A "Transforming Energy" Lecture
by Yue Qi
July 12, 2012

Abstract

Dramatic improvements have been made in computational techniques at different scales in the past few decades. This presentation briefly overviews how computational materials modeling has been integrated with research on lightweight energy storage materials in the auto industry. By transferring parameters, equations, and insights obtained from smaller to larger scales, combining and overlapping techniques has moved materials modeling into a truly multi-scale era. To improve Al alloy forming and machining, atomic simulations were integrated into aluminum high temperature forming modeling and used to guide a coating development to machine aluminum alloys. In another case, a coarse-graining approach was developed to obtain the morphologies of hydrated Nafion for fuel cells, where the network connectivity of hydrophilic domains strongly influences the proton conductivity and mechanical property of the membrane. Materials modeling did not stop at explaining existing data or confirming experimental findings, but it made an experimentally testable prediction for optimizing material structures and processing conditions before material synthesis. Predictive capability can lead to more efficient energy conversion and longer lasting materials.

Biography

Yue Qi is a staff research scientist working on computational materials sciences at the General Motors R&D Center Materials and Processes Lab. Her research spans hard coatings, lightweight alloys, proton exchange membranes, and various nano-structured materials for energy storage.

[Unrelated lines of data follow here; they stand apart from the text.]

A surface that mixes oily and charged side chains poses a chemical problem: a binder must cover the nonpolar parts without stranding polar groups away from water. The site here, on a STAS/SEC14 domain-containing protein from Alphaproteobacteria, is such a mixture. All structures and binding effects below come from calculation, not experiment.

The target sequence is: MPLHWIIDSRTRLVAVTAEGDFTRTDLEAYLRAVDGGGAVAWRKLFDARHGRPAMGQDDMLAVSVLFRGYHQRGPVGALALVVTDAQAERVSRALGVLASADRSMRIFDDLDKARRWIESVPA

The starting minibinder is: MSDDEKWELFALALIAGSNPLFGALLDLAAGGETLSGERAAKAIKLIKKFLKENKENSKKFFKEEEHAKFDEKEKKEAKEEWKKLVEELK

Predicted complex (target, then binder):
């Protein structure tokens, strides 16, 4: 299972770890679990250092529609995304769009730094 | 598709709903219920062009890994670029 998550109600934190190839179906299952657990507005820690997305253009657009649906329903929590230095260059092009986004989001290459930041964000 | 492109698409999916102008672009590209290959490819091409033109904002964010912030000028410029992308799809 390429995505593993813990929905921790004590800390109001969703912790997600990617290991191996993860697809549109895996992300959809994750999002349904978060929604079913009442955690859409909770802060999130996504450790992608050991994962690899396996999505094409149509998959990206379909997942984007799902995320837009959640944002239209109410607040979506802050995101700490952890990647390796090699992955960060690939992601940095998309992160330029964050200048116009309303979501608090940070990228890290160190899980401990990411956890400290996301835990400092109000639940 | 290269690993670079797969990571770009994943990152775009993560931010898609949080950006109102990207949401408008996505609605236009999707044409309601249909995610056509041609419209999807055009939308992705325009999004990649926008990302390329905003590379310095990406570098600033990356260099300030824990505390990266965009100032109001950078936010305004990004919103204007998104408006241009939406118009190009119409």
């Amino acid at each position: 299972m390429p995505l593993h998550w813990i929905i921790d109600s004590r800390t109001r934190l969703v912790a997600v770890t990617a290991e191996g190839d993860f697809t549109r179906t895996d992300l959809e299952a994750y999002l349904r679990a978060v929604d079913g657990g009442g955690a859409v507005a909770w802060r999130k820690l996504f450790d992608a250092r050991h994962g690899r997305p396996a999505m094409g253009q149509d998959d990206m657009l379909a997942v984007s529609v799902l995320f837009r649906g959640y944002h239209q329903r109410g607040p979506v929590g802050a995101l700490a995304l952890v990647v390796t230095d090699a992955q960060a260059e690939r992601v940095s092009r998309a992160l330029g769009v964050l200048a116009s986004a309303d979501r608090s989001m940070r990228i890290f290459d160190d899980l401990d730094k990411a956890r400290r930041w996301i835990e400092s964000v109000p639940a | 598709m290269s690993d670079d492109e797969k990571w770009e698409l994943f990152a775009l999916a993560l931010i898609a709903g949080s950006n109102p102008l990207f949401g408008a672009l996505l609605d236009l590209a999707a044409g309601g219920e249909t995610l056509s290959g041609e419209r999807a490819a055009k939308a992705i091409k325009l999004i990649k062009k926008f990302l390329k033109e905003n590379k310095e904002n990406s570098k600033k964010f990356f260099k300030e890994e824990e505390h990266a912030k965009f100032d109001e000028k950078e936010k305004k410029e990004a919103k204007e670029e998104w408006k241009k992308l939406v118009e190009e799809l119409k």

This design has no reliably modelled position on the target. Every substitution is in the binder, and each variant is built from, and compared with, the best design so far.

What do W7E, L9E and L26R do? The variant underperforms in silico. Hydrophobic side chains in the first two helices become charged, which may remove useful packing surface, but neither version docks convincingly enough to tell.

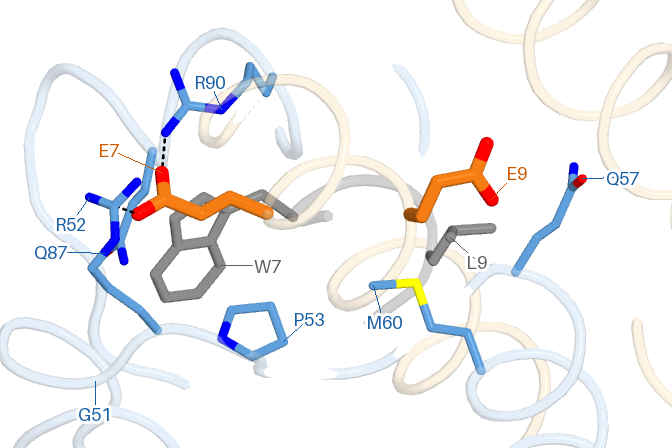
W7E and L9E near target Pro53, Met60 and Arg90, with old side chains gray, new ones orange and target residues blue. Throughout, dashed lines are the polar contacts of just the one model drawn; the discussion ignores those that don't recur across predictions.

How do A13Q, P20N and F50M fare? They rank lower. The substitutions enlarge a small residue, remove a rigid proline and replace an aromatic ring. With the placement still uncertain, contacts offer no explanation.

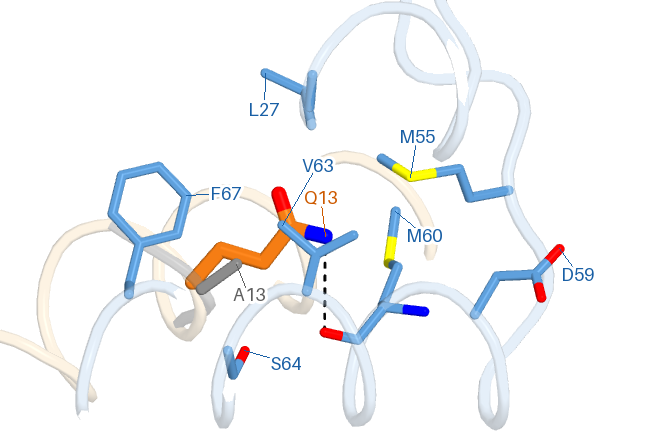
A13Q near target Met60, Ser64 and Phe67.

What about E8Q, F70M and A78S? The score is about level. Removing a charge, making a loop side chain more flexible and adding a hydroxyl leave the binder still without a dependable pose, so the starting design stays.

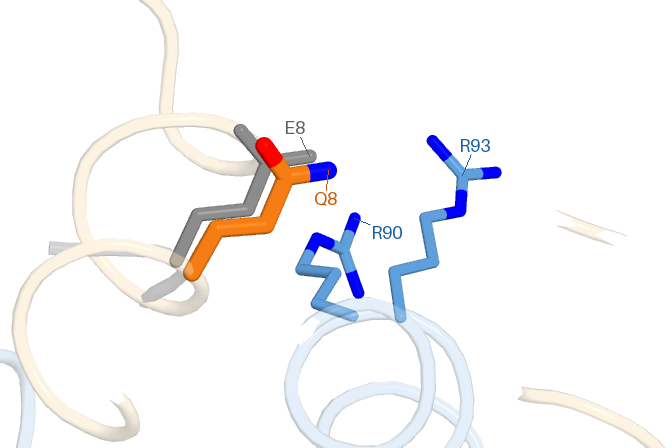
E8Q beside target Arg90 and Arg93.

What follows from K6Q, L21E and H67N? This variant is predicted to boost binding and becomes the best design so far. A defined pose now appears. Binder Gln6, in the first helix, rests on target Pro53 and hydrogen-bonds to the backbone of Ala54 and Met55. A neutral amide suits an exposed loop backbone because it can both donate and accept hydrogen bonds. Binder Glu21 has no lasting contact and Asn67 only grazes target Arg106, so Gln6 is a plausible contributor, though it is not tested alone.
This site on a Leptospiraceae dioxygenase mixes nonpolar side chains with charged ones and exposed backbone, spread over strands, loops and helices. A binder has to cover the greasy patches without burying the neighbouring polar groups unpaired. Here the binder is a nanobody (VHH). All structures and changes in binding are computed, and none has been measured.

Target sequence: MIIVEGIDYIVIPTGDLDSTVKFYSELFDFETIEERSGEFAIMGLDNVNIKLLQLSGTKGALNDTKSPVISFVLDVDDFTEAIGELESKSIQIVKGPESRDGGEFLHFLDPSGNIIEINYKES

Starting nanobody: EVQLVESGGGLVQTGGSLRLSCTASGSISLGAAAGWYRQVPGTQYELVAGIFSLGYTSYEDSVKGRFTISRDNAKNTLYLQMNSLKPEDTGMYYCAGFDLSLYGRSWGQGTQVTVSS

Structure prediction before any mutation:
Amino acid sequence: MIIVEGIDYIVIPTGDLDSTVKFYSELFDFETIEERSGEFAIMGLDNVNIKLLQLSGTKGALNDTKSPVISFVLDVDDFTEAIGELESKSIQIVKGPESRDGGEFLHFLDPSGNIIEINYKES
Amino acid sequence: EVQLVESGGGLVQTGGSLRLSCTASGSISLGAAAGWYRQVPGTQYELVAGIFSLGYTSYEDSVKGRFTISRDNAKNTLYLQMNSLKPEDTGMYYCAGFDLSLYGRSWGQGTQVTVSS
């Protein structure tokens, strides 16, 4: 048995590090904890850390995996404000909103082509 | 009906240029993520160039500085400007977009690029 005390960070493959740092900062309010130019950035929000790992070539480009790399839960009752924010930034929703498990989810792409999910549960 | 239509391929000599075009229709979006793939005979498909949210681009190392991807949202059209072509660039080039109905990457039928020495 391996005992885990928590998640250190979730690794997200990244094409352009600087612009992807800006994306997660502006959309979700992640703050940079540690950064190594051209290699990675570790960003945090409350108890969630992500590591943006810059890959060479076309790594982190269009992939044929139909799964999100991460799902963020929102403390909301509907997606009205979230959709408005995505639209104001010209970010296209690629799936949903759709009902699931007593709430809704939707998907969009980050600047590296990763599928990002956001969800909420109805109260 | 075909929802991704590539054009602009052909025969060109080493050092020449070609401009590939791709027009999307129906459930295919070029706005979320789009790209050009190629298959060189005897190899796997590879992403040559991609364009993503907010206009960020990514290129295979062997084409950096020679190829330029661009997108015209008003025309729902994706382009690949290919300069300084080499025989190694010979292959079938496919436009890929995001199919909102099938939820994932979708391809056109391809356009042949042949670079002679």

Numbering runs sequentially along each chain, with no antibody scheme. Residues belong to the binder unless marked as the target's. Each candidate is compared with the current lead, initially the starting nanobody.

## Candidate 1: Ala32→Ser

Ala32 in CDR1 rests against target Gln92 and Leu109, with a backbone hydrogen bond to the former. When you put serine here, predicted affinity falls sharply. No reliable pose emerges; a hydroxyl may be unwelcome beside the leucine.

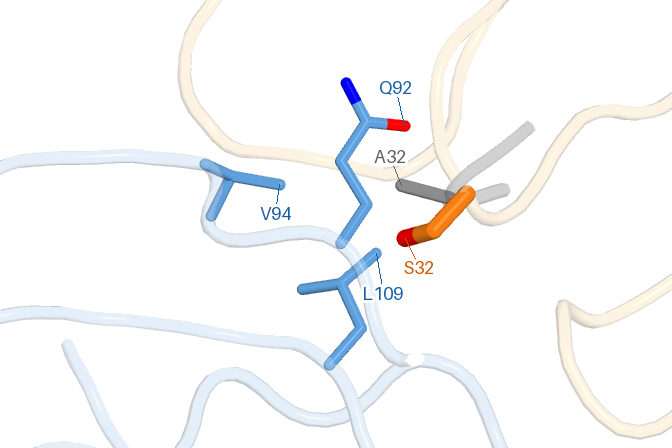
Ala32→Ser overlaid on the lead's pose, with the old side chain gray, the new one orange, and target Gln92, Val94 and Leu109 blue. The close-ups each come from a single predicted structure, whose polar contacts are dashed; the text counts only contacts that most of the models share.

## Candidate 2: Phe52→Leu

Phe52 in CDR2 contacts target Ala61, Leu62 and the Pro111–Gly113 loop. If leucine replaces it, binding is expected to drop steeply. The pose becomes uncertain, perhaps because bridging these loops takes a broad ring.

She completed her B.S. degree (materials science and computer science) at Tsinghua University, China in 1996. She received her Ph.D. in materials science (minor in computer science) from California Institute of Technology in 2001. She then joined GM as a senior research scientist.

She received the 2006 GM Campbell Award for “Advances in Nano-scale Plasticity.” She was the co-recipient of 1999 Feynman Prize in Nanotechnology for Theoretical Work with T. Cagin and Prof. W. A. Goddard III (Ph.D. advisor).